WORK ITEM> Below are some records. Print exactly the lines between the one holding "acid at each" and the one holding "Trial 1 makes", inclusive, and nothing else.

Dataset items:

((

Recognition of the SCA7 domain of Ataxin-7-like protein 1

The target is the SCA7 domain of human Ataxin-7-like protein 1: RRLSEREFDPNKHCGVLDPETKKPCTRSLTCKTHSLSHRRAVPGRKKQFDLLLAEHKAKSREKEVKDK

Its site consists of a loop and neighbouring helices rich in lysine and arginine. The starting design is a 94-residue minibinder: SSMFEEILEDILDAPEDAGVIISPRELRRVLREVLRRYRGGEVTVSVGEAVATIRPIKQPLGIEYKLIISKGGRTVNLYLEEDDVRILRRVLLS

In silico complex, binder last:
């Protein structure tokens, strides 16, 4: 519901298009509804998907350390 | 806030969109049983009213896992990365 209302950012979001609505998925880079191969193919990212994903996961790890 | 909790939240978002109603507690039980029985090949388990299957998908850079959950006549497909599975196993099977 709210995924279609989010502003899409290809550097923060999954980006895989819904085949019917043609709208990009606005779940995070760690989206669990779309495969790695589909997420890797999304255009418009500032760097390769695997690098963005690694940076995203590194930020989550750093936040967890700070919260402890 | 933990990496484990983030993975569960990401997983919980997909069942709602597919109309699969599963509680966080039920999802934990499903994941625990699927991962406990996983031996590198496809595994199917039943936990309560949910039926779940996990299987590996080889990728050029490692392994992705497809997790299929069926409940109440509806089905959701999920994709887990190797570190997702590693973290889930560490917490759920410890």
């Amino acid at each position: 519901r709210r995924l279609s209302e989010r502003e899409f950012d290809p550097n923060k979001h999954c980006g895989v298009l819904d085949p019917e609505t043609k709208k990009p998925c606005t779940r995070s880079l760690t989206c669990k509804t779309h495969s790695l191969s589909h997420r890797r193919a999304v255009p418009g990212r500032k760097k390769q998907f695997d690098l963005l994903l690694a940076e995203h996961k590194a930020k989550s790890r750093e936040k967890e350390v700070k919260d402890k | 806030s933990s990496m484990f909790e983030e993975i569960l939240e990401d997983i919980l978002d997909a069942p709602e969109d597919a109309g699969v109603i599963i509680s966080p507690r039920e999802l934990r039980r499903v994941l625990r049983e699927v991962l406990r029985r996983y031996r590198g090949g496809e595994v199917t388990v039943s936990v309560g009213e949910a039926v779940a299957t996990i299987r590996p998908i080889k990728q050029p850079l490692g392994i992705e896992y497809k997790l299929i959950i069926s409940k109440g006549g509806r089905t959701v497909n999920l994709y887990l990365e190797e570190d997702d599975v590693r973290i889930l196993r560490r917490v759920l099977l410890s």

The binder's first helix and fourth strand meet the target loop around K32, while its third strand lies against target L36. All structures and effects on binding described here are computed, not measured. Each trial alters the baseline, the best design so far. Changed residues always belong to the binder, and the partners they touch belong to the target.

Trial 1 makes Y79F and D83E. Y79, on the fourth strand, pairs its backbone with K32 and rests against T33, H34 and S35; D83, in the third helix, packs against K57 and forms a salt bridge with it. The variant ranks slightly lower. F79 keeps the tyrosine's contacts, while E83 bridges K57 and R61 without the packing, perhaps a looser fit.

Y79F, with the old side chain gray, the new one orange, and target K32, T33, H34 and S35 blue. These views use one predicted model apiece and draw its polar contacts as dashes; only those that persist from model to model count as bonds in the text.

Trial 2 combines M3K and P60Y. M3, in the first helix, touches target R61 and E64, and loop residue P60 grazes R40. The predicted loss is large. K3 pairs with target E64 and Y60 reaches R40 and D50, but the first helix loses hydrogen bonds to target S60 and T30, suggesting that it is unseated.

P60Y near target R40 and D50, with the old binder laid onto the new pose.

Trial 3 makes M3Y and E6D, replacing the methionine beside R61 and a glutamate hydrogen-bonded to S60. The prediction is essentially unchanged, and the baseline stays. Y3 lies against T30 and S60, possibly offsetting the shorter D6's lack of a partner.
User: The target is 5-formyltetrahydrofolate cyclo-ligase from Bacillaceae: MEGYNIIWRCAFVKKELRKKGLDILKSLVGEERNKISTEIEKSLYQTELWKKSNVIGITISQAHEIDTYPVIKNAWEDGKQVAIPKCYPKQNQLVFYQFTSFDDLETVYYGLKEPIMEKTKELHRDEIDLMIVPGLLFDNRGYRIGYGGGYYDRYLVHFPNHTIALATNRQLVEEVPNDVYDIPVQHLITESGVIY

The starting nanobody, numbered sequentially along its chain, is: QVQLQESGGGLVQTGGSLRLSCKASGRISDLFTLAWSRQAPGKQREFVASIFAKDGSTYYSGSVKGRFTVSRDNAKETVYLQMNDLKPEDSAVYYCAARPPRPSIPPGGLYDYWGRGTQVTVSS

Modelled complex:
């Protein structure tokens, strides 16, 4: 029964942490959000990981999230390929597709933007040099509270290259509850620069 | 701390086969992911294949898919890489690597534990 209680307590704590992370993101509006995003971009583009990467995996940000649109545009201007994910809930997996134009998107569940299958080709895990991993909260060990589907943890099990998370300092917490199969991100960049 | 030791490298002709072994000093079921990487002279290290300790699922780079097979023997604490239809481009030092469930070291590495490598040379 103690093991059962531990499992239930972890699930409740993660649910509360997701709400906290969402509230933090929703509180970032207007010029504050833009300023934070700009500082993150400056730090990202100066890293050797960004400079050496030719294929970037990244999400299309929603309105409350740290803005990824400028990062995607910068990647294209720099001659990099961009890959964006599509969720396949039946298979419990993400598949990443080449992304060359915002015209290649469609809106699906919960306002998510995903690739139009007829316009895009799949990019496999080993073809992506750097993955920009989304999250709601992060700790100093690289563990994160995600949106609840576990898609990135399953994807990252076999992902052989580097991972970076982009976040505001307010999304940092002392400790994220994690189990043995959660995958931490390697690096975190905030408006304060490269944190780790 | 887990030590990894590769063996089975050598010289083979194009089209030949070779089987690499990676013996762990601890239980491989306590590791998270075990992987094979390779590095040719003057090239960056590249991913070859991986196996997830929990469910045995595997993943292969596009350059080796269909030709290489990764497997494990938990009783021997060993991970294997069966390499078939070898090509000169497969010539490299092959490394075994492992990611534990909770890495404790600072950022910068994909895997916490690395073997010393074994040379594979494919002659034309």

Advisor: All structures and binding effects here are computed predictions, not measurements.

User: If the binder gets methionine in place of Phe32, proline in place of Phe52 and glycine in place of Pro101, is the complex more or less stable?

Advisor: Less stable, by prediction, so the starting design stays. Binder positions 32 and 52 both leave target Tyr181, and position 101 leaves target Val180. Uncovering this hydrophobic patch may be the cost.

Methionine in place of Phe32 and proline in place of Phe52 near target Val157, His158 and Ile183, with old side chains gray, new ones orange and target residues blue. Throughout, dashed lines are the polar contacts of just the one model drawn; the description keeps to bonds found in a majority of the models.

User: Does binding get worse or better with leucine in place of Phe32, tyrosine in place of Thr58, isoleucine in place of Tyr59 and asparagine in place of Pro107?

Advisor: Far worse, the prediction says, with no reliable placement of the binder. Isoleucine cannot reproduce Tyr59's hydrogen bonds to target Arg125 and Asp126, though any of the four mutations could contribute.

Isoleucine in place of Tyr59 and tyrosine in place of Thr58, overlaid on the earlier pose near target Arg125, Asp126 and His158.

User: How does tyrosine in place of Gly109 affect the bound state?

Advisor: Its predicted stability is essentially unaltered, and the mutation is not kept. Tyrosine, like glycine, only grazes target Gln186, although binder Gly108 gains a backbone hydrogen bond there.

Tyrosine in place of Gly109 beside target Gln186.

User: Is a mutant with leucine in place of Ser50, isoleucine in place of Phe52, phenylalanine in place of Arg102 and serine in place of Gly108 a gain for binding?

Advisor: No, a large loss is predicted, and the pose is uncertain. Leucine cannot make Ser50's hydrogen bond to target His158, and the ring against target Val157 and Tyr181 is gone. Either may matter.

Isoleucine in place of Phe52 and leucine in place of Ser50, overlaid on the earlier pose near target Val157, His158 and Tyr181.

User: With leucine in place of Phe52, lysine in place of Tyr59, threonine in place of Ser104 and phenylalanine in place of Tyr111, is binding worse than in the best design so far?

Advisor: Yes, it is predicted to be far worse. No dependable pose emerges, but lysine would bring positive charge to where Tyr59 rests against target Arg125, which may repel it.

))

ANSWER>
């Amino acid at each position: 519901r709210r995924l279609s209302e989010r502003e899409f950012d290809p550097n923060k979001h999954c980006g895989v298009l819904d085949p019917e609505t043609k709208k990009p998925c606005t779940r995070s880079l760690t989206c669990k509804t779309h495969s790695l191969s589909h997420r890797r193919a999304v255009p418009g990212r500032k760097k390769q998907f695997d690098l963005l994903l690694a940076e995203h996961k590194a930020k989550s790890r750093e936040k967890e350390v700070k919260d402890k | 806030s933990s990496m484990f909790e983030e993975i569960l939240e990401d997983i919980l978002d997909a069942p709602e969109d597919a109309g699969v109603i599963i509680s966080p507690r039920e999802l934990r039980r499903v994941l625990r049983e699927v991962l406990r029985r996983y031996r590198g090949g496809e595994v199917t388990v039943s936990v309560g009213e949910a039926v779940a299957t996990i299987r590996p998908i080889k990728q050029p850079l490692g392994i992705e896992y497809k997790l299929i959950i069926s409940k109440g006549g509806r089905t959701v497909n999920l994709y887990l990365e190797e570190d997702d599975v590693r973290i889930l196993r560490r917490v759920l099977l410890s």

The binder's first helix and fourth strand meet the target loop around K32, while its third strand lies against target L36. All structures and effects on binding described here are computed, not measured. Each trial alters the baseline, the best design so far. Changed residues always belong to the binder, and the partners they touch belong to the target.

Trial 1 makes Y79F and D83E. Y79, on the fourth strand, pairs its backbone with K32 and rests against T33, H34 and S35; D83, in the third helix, packs against K57 and forms a salt bridge with it. The variant ranks slightly lower. F79 keeps the tyrosine's contacts, while E83 bridges K57 and R61 without the packing, perhaps a looser fit.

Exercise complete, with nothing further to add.